A lot of IOT Analytics use cases are centered around benefits to IT groups – however, good analysis of machine data is tremendously useful for many other stakeholders inside an organization. Today, we will focus on how our Analytics are tremendously useful for Product Marketing groups.
The central theme is the notion of ‘feature propensity’ – that is how much (or how little) customers like various features in a product. In a “non-IOT” scenario, product managers have very little insight into how well a new version of a product is received after it is shipped. They have to rely on semi-scientific surveys and conversations between sales reps and end-customers to gauge the popularity of features.

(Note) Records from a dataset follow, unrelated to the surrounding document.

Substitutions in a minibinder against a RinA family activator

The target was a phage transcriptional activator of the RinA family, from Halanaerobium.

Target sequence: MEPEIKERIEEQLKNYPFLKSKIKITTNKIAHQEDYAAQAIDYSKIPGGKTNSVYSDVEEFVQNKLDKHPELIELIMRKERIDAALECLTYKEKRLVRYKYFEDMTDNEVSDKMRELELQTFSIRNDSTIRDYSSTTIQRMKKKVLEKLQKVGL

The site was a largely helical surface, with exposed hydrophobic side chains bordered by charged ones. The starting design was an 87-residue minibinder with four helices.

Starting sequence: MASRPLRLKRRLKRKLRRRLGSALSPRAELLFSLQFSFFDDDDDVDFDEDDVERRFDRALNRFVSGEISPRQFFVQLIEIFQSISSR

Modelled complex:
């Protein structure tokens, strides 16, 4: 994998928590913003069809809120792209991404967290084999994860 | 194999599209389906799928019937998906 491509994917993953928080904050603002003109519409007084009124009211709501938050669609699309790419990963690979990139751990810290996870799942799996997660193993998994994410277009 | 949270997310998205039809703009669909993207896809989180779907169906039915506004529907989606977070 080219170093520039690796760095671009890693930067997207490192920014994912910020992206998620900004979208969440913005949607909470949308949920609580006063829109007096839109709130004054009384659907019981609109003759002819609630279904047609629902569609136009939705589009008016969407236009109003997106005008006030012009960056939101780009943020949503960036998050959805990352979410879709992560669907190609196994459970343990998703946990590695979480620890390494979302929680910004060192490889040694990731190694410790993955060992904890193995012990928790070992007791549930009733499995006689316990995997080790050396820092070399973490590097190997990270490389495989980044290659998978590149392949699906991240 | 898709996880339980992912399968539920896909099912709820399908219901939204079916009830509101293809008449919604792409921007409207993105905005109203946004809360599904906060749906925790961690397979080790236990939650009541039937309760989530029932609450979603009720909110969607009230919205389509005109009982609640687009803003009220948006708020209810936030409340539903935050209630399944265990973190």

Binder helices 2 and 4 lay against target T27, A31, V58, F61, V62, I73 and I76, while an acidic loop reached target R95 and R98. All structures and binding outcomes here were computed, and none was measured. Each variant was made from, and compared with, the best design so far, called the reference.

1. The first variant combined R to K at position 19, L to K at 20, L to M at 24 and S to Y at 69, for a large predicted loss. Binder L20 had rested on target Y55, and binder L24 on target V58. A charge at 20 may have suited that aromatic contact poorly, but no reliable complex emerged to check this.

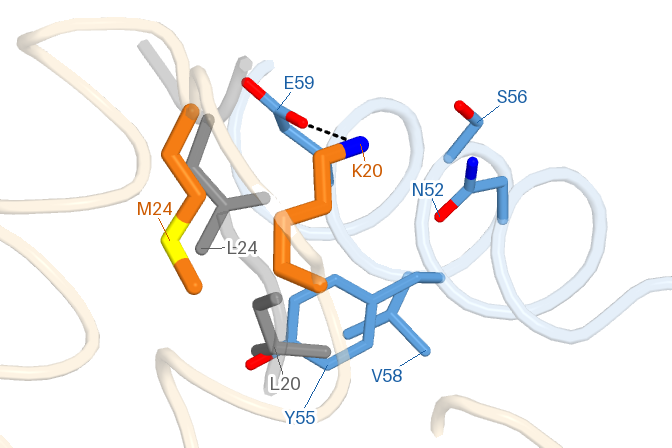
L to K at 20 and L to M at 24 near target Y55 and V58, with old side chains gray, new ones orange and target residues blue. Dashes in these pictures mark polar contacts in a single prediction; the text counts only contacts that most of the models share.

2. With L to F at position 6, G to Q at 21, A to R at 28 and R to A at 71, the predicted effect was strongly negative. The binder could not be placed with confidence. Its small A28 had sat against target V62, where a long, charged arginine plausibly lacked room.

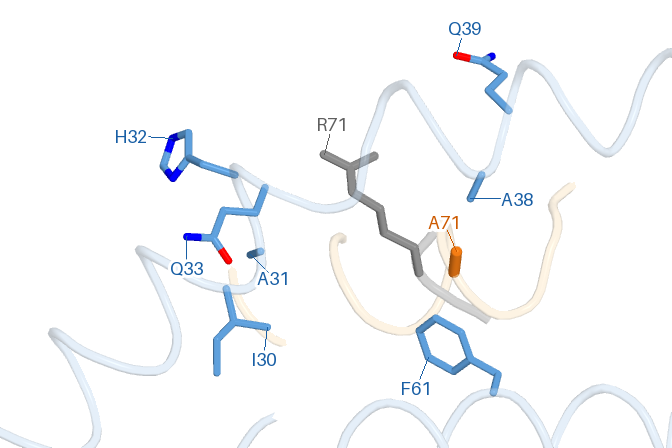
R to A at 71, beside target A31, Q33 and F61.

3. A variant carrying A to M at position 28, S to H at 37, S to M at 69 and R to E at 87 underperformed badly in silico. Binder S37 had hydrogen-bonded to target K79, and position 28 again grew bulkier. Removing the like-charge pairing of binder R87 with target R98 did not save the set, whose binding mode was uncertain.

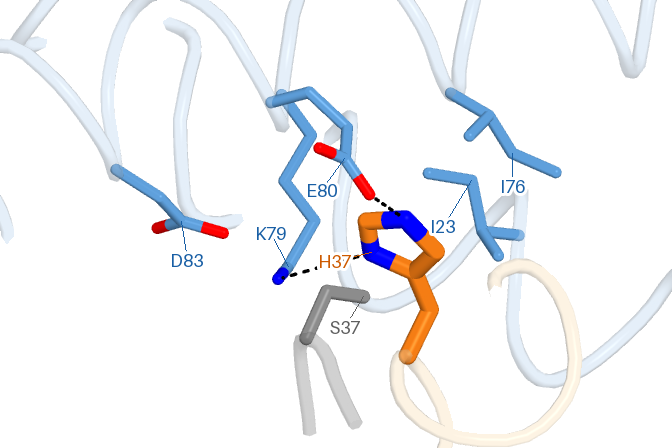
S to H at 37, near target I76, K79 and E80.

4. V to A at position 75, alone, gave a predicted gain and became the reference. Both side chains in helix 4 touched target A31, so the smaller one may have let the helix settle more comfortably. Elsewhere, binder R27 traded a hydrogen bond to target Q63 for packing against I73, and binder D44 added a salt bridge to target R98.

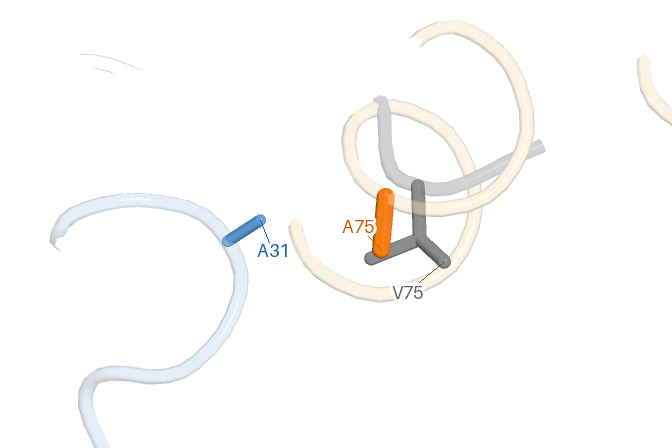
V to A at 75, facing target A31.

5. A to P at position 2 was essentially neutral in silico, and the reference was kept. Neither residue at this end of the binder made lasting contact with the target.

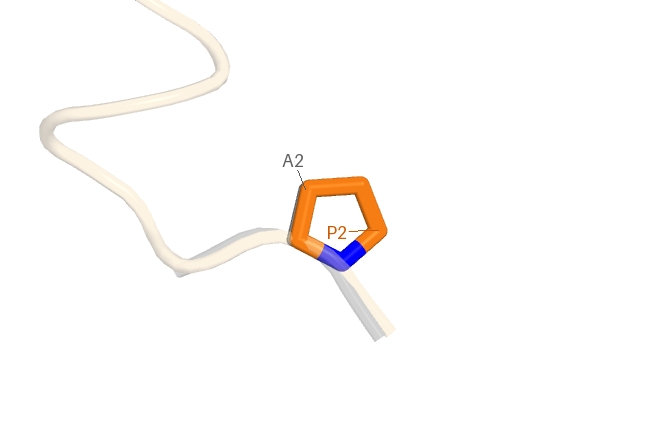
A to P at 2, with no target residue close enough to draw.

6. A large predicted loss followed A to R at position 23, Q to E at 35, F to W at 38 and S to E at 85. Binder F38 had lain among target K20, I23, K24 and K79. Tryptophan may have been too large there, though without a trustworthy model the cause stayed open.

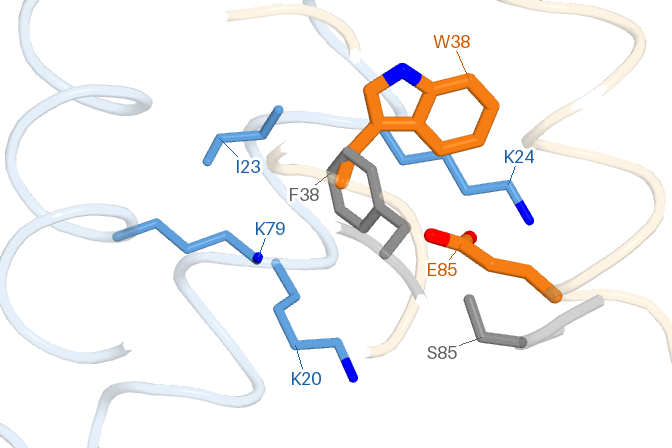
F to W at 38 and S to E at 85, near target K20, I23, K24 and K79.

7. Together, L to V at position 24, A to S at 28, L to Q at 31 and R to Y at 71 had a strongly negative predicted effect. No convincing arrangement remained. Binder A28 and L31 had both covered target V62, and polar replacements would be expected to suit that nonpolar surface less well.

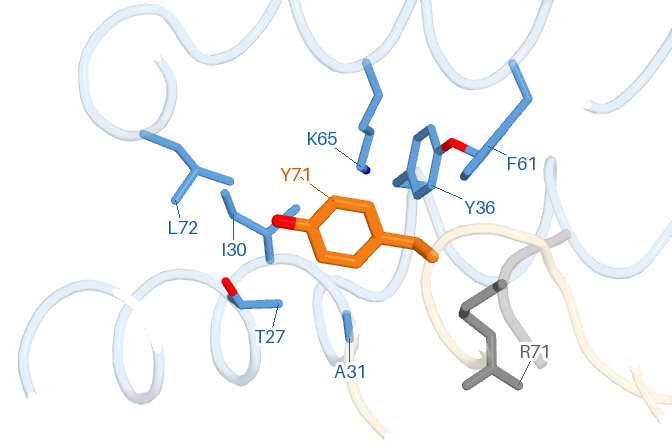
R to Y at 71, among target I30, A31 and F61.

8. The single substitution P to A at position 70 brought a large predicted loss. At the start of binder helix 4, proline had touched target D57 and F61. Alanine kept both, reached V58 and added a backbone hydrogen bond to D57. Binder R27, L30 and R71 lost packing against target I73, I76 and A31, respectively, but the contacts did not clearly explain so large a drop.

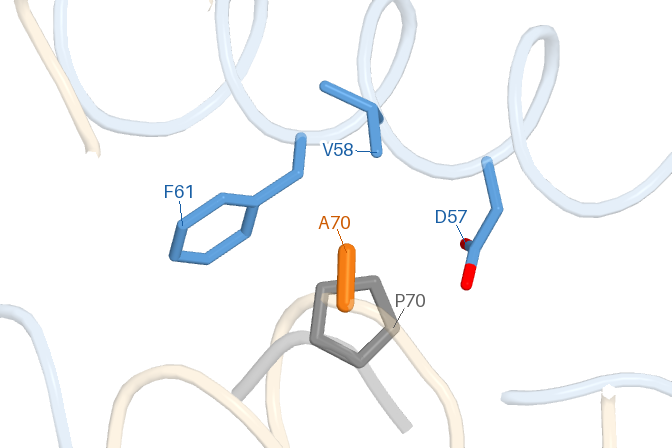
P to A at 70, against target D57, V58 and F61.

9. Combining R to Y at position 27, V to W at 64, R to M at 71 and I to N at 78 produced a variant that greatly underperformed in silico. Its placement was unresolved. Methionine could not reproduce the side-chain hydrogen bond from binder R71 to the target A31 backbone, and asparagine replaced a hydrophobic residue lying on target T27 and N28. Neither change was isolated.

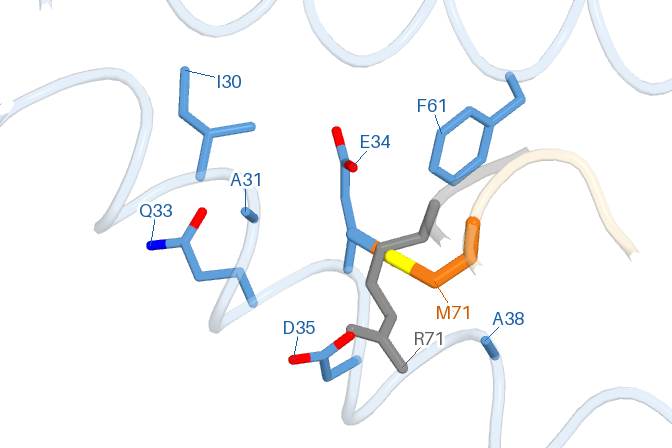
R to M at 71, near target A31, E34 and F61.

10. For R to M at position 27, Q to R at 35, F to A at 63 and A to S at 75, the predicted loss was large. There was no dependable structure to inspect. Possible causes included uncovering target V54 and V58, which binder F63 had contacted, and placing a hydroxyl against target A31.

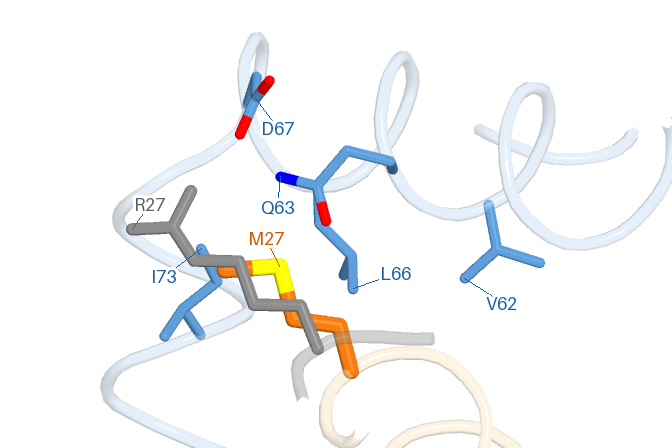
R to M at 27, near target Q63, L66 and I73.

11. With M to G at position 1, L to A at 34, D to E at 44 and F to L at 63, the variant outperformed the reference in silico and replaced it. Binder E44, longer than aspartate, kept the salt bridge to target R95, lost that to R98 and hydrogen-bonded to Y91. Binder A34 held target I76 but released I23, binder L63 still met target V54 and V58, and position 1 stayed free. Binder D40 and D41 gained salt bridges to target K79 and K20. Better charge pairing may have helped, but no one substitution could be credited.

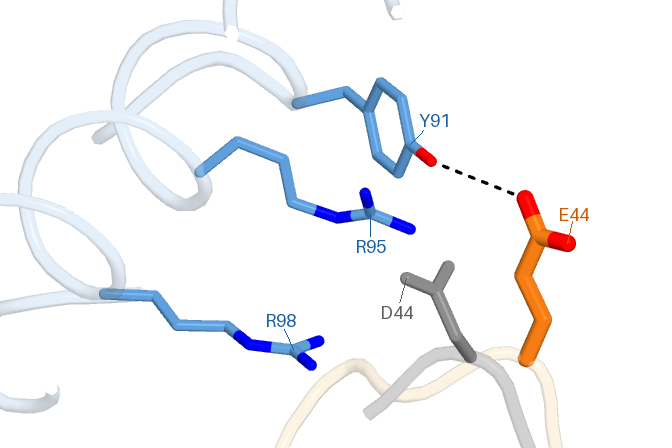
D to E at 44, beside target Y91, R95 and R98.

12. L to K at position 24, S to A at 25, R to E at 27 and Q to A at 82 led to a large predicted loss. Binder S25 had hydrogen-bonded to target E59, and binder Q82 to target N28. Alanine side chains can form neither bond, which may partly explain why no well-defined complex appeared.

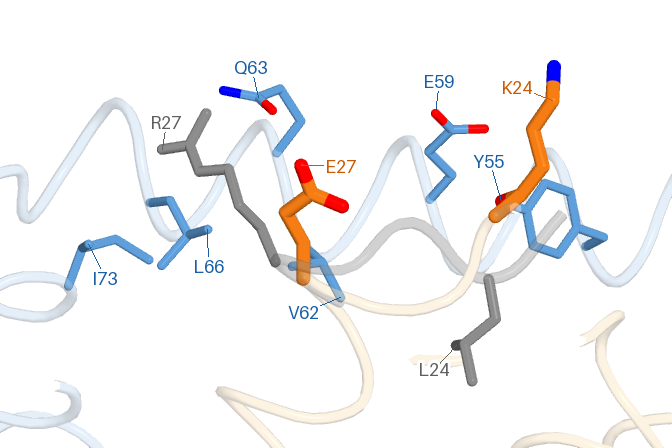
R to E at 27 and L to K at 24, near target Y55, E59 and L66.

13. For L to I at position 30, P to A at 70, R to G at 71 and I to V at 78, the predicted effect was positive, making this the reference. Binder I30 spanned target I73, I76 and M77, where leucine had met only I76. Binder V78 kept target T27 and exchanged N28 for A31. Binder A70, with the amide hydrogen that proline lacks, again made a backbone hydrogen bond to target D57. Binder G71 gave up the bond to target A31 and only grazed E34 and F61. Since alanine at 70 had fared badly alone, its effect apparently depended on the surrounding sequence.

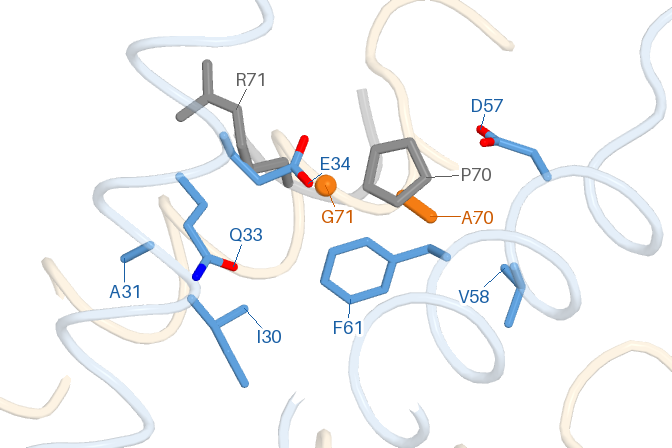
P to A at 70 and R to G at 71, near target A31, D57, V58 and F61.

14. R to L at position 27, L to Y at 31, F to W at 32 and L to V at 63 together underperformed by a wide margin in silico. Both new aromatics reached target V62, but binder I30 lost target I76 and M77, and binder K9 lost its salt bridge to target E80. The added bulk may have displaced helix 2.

However, once these products are connected, and operational data regularly parsed and analyzed, one gets a detailed and granular view of the install base. Numerous powerful insights can be gleaned by studying this data and filtering it by various parameters like version number, configuration, and so on. A Medical devices manufacturer used Glassbeam’s solution to get granular insights into data surrounding their product’s performance, including:
- Number and length of procedures conducted by hospitals over days, weeks, quarters etc
- Usage Reports that identify key button presses and duration of presses by different doctors, hospitals and surgery centers
- Fault metrics by type of fault across the install base
Acting on these ANALYTICS, the company was able to refine it’s product roadmap to align more closely with customer needs – a tactic that is now paying great dividends in the form of increased customer satisfaction.